Algumas pessoas têm pouco tempo, mas se esse tempo for bem aproveitado, embora sua atuação tenha sido curta, a repercussão do seu trabalho será enorme e prolongada. Muitas desperdiçam suas oportunidades.
O que mais o anima e o que mais incomoda o senhor na área da música na igreja evangélica brasileira atualmente?
RH – Fico animado quando alguém ou alguma instituição cultural evangélica (como a Associação Cultural Evangélica de Brasília – SOCEB, e a Faculdade Teológica Batista de Brasília – FTBB) trabalha com a música erudita.
O que incomoda é ouvir música de má qualidade sendo executada como se fosse autêntica e apropriada.
Por quanto tempo o senhor participou como colaborador de “O Jornal Batista”? O que esta participação representa para o senhor?
RH – Em 1951 criei, em “O Jornal Batista”, uma coluna de crítica musical, onde ditava regras para a execução musical nas igrejas evangélicas no Brasil.
Fui colunista durante 67 anos (1951-2018), talvez influenciando mais de duas gerações de músicos evangélicos.
Procurei revelar as boas qualidades e as deficiências das peças do repertório musical, e de seus executantes, sem preocupar-me com as reações dos autores e compositores.
Gostaria de saber o que minha participação ainda representa para esse público.
O senhor publicou ou traduziu algum livro mais além de “Introdução à Música Sacra” (1957) e “Nassau – Dicionário de Música Evangélica” (1994)?
RH – Minhas obras constam da quarta edição do “Dicionário de Escritores de Brasília”, de Napoleão Valadares.
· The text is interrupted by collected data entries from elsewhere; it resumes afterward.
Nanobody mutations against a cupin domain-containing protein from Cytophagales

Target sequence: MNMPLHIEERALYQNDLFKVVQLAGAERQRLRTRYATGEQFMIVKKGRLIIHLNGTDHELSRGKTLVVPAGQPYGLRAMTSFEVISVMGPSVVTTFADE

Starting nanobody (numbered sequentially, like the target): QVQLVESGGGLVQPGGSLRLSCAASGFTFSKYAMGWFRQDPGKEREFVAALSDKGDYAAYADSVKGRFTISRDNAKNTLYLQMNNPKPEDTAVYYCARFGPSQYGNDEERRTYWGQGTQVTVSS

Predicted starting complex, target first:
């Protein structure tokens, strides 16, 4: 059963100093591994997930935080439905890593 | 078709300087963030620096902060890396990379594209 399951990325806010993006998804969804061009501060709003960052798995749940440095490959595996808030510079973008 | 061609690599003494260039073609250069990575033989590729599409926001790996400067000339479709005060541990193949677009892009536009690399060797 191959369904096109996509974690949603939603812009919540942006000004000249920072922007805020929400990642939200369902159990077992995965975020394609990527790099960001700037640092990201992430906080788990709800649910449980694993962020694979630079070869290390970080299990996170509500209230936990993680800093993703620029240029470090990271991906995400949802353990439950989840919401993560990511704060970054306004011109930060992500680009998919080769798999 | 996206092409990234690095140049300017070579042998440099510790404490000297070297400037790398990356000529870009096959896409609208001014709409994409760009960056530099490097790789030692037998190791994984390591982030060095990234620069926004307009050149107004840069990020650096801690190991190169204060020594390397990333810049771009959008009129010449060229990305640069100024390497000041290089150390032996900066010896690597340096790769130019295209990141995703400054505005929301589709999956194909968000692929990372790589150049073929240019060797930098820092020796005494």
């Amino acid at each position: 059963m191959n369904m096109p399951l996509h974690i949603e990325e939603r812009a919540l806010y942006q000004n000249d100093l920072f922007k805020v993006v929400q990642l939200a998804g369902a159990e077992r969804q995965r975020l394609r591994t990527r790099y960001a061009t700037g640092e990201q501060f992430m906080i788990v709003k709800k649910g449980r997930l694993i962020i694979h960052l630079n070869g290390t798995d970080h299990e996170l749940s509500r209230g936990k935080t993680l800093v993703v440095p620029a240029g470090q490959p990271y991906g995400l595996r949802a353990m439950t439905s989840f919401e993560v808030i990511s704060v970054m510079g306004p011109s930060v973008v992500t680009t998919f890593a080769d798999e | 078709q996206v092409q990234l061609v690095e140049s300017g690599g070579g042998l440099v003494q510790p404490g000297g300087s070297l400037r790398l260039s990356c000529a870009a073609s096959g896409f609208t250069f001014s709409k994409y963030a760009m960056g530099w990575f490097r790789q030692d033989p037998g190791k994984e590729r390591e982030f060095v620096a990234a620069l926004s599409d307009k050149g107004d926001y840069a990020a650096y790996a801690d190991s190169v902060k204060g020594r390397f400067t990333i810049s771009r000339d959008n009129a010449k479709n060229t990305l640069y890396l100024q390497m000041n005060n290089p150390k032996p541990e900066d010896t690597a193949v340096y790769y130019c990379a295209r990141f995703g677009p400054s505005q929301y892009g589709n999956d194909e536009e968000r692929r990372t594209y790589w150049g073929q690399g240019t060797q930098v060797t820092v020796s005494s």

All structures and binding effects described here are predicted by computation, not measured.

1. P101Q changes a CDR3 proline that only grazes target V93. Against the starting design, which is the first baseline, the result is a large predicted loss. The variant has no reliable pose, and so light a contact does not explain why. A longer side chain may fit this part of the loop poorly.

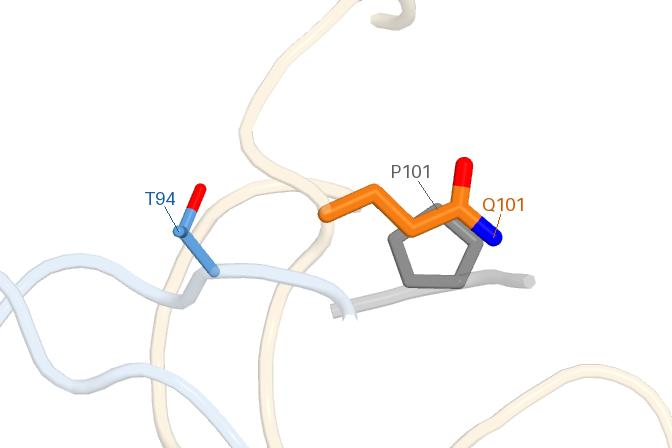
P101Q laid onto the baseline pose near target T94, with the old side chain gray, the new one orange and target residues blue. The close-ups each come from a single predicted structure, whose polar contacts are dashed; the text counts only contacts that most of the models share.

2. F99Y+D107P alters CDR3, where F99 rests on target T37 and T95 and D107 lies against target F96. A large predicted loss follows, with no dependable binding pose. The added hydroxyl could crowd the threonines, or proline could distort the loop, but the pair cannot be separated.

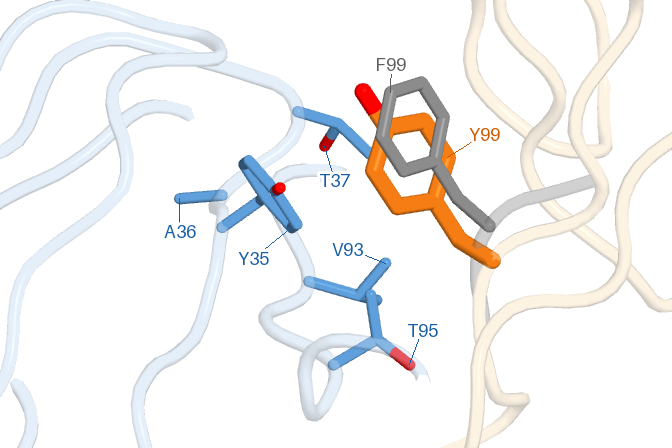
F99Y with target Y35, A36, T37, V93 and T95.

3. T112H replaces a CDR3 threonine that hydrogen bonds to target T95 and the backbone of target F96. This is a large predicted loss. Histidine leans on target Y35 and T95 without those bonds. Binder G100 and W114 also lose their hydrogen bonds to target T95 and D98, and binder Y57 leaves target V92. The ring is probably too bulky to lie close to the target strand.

Incluem o “e-book” dedicado ao hinógrafo Salomão Luiz Ginsburg.
Traduzi, com 13 anos de idade, o livro político pró-fascista italiano “Imperialismi in Lotta nel Mondo” (1942), emprestado por um colega imigrante.
Em 2000, o estudo teológico protestante “La Prière d’aprés les catéchismes de la Réformation”.
Conte-nos sobre sua família: sua esposa, filhos, netos e bisnetos – o senhor tem bisnetos? Quantos são os anos de casamento?
RH – Em 15 de julho, eu e Nieda, minha fiel e dedicada esposa, completamos 60 anos de vida conjugal.
Minhas duas filhas, Márcia e Marcela, continuam solteiras, sem filhos.
Não tenho netos; talvez Deus tenha permitido que eu desse mais amor e cuidado às minhas filhas, sempre amadas e queridas.